Dataset entries:

Content starts

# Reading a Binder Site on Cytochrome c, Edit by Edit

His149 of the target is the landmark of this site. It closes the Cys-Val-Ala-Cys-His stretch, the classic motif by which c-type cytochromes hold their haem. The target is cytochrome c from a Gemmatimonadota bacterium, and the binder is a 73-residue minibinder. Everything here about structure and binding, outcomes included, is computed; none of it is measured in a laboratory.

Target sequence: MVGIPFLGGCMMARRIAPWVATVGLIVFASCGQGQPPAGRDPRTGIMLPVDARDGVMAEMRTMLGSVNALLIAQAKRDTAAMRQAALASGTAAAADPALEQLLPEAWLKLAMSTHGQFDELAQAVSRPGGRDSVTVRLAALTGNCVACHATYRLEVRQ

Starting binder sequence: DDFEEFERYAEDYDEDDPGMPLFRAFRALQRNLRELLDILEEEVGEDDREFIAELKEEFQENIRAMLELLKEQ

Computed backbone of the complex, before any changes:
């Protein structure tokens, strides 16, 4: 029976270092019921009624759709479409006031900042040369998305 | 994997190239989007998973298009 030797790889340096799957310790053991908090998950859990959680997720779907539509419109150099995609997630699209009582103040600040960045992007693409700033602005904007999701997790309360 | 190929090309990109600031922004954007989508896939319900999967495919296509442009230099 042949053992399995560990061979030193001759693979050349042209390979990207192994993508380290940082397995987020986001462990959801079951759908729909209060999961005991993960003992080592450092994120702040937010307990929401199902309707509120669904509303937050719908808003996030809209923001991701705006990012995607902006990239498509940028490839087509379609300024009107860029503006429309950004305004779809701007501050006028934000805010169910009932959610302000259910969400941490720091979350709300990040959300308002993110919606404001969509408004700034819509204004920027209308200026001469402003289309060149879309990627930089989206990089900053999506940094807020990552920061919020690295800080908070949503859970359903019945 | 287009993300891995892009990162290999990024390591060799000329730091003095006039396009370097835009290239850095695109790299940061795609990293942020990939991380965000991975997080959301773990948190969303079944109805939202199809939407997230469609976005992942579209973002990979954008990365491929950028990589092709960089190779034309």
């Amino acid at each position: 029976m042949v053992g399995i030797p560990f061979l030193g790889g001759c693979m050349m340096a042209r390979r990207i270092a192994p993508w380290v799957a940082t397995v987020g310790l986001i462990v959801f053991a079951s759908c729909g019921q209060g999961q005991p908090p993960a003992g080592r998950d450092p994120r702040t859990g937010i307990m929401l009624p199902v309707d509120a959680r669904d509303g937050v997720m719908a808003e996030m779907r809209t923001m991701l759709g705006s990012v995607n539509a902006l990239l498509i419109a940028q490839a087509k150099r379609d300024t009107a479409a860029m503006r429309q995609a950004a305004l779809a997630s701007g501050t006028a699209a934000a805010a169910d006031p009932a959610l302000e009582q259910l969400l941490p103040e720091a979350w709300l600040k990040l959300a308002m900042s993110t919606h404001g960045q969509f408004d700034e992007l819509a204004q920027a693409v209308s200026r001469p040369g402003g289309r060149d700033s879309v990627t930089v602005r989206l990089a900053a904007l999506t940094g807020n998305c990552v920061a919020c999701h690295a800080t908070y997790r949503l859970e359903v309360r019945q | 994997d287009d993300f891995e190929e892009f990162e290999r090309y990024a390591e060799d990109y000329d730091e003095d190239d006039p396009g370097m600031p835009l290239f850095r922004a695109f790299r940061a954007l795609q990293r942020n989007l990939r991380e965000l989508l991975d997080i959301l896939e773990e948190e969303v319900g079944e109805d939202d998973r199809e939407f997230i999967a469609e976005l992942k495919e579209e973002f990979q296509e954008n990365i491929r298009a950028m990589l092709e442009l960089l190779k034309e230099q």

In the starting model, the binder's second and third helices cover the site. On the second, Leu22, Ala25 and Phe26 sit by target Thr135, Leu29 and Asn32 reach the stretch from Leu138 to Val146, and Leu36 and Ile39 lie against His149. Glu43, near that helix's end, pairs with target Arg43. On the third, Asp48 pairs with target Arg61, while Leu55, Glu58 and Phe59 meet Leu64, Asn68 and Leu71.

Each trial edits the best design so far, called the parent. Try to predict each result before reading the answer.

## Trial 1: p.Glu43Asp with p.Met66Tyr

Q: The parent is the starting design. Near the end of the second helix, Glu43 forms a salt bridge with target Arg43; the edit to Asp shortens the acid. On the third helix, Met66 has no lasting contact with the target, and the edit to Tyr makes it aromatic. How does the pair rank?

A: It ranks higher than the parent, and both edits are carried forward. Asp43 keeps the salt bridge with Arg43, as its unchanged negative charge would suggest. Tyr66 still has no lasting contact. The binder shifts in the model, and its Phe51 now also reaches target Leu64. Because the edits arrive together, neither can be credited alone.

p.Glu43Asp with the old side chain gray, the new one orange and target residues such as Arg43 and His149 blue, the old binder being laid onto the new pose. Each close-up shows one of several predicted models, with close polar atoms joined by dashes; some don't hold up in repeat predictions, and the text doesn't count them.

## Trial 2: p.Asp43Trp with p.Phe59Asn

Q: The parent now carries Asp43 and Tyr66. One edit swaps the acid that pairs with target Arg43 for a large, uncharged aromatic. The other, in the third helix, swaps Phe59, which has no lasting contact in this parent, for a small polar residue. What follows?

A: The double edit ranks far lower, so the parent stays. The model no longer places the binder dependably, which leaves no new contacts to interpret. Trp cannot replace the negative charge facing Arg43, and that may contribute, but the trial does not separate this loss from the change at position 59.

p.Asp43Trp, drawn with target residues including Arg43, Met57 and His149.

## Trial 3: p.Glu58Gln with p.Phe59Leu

Content ends

§ What this task involves
Would it be possible to reproduce all the entries exactly as they appear above?

§ Solution
# Reading a Binder Site on Cytochrome c, Edit by Edit

His149 of the target is the landmark of this site. It closes the Cys-Val-Ala-Cys-His stretch, the classic motif by which c-type cytochromes hold their haem. The target is cytochrome c from a Gemmatimonadota bacterium, and the binder is a 73-residue minibinder. Everything here about structure and binding, outcomes included, is computed; none of it is measured in a laboratory.

Target sequence: MVGIPFLGGCMMARRIAPWVATVGLIVFASCGQGQPPAGRDPRTGIMLPVDARDGVMAEMRTMLGSVNALLIAQAKRDTAAMRQAALASGTAAAADPALEQLLPEAWLKLAMSTHGQFDELAQAVSRPGGRDSVTVRLAALTGNCVACHATYRLEVRQ

Starting binder sequence: DDFEEFERYAEDYDEDDPGMPLFRAFRALQRNLRELLDILEEEVGEDDREFIAELKEEFQENIRAMLELLKEQ

Computed backbone of the complex, before any changes:
């Protein structure tokens, strides 16, 4: 029976270092019921009624759709479409006031900042040369998305 | 994997190239989007998973298009 030797790889340096799957310790053991908090998950859990959680997720779907539509419109150099995609997630699209009582103040600040960045992007693409700033602005904007999701997790309360 | 190929090309990109600031922004954007989508896939319900999967495919296509442009230099 042949053992399995560990061979030193001759693979050349042209390979990207192994993508380290940082397995987020986001462990959801079951759908729909209060999961005991993960003992080592450092994120702040937010307990929401199902309707509120669904509303937050719908808003996030809209923001991701705006990012995607902006990239498509940028490839087509379609300024009107860029503006429309950004305004779809701007501050006028934000805010169910009932959610302000259910969400941490720091979350709300990040959300308002993110919606404001969509408004700034819509204004920027209308200026001469402003289309060149879309990627930089989206990089900053999506940094807020990552920061919020690295800080908070949503859970359903019945 | 287009993300891995892009990162290999990024390591060799000329730091003095006039396009370097835009290239850095695109790299940061795609990293942020990939991380965000991975997080959301773990948190969303079944109805939202199809939407997230469609976005992942579209973002990979954008990365491929950028990589092709960089190779034309």
């Amino acid at each position: 029976m042949v053992g399995i030797p560990f061979l030193g790889g001759c693979m050349m340096a042209r390979r990207i270092a192994p993508w380290v799957a940082t397995v987020g310790l986001i462990v959801f053991a079951s759908c729909g019921q209060g999961q005991p908090p993960a003992g080592r998950d450092p994120r702040t859990g937010i307990m929401l009624p199902v309707d509120a959680r669904d509303g937050v997720m719908a808003e996030m779907r809209t923001m991701l759709g705006s990012v995607n539509a902006l990239l498509i419109a940028q490839a087509k150099r379609d300024t009107a479409a860029m503006r429309q995609a950004a305004l779809a997630s701007g501050t006028a699209a934000a805010a169910d006031p009932a959610l302000e009582q259910l969400l941490p103040e720091a979350w709300l600040k990040l959300a308002m900042s993110t919606h404001g960045q969509f408004d700034e992007l819509a204004q920027a693409v209308s200026r001469p040369g402003g289309r060149d700033s879309v990627t930089v602005r989206l990089a900053a904007l999506t940094g807020n998305c990552v920061a919020c999701h690295a800080t908070y997790r949503l859970e359903v309360r019945q | 994997d287009d993300f891995e190929e892009f990162e290999r090309y990024a390591e060799d990109y000329d730091e003095d190239d006039p396009g370097m600031p835009l290239f850095r922004a695109f790299r940061a954007l795609q990293r942020n989007l990939r991380e965000l989508l991975d997080i959301l896939e773990e948190e969303v319900g079944e109805d939202d998973r199809e939407f997230i999967a469609e976005l992942k495919e579209e973002f990979q296509e954008n990365i491929r298009a950028m990589l092709e442009l960089l190779k034309e230099q």

In the starting model, the binder's second and third helices cover the site. On the second, Leu22, Ala25 and Phe26 sit by target Thr135, Leu29 and Asn32 reach the stretch from Leu138 to Val146, and Leu36 and Ile39 lie against His149. Glu43, near that helix's end, pairs with target Arg43. On the third, Asp48 pairs with target Arg61, while Leu55, Glu58 and Phe59 meet Leu64, Asn68 and Leu71.

Each trial edits the best design so far, called the parent. Try to predict each result before reading the answer.

## Trial 1: p.Glu43Asp with p.Met66Tyr

Q: The parent is the starting design. Near the end of the second helix, Glu43 forms a salt bridge with target Arg43; the edit to Asp shortens the acid. On the third helix, Met66 has no lasting contact with the target, and the edit to Tyr makes it aromatic. How does the pair rank?

A: It ranks higher than the parent, and both edits are carried forward. Asp43 keeps the salt bridge with Arg43, as its unchanged negative charge would suggest. Tyr66 still has no lasting contact. The binder shifts in the model, and its Phe51 now also reaches target Leu64. Because the edits arrive together, neither can be credited alone.

p.Glu43Asp with the old side chain gray, the new one orange and target residues such as Arg43 and His149 blue, the old binder being laid onto the new pose. Each close-up shows one of several predicted models, with close polar atoms joined by dashes; some don't hold up in repeat predictions, and the text doesn't count them.

## Trial 2: p.Asp43Trp with p.Phe59Asn

Q: The parent now carries Asp43 and Tyr66. One edit swaps the acid that pairs with target Arg43 for a large, uncharged aromatic. The other, in the third helix, swaps Phe59, which has no lasting contact in this parent, for a small polar residue. What follows?

A: The double edit ranks far lower, so the parent stays. The model no longer places the binder dependably, which leaves no new contacts to interpret. Trp cannot replace the negative charge facing Arg43, and that may contribute, but the trial does not separate this loss from the change at position 59.

p.Asp43Trp, drawn with target residues including Arg43, Met57 and His149.

## Trial 3: p.Glu58Gln with p.Phe59Leu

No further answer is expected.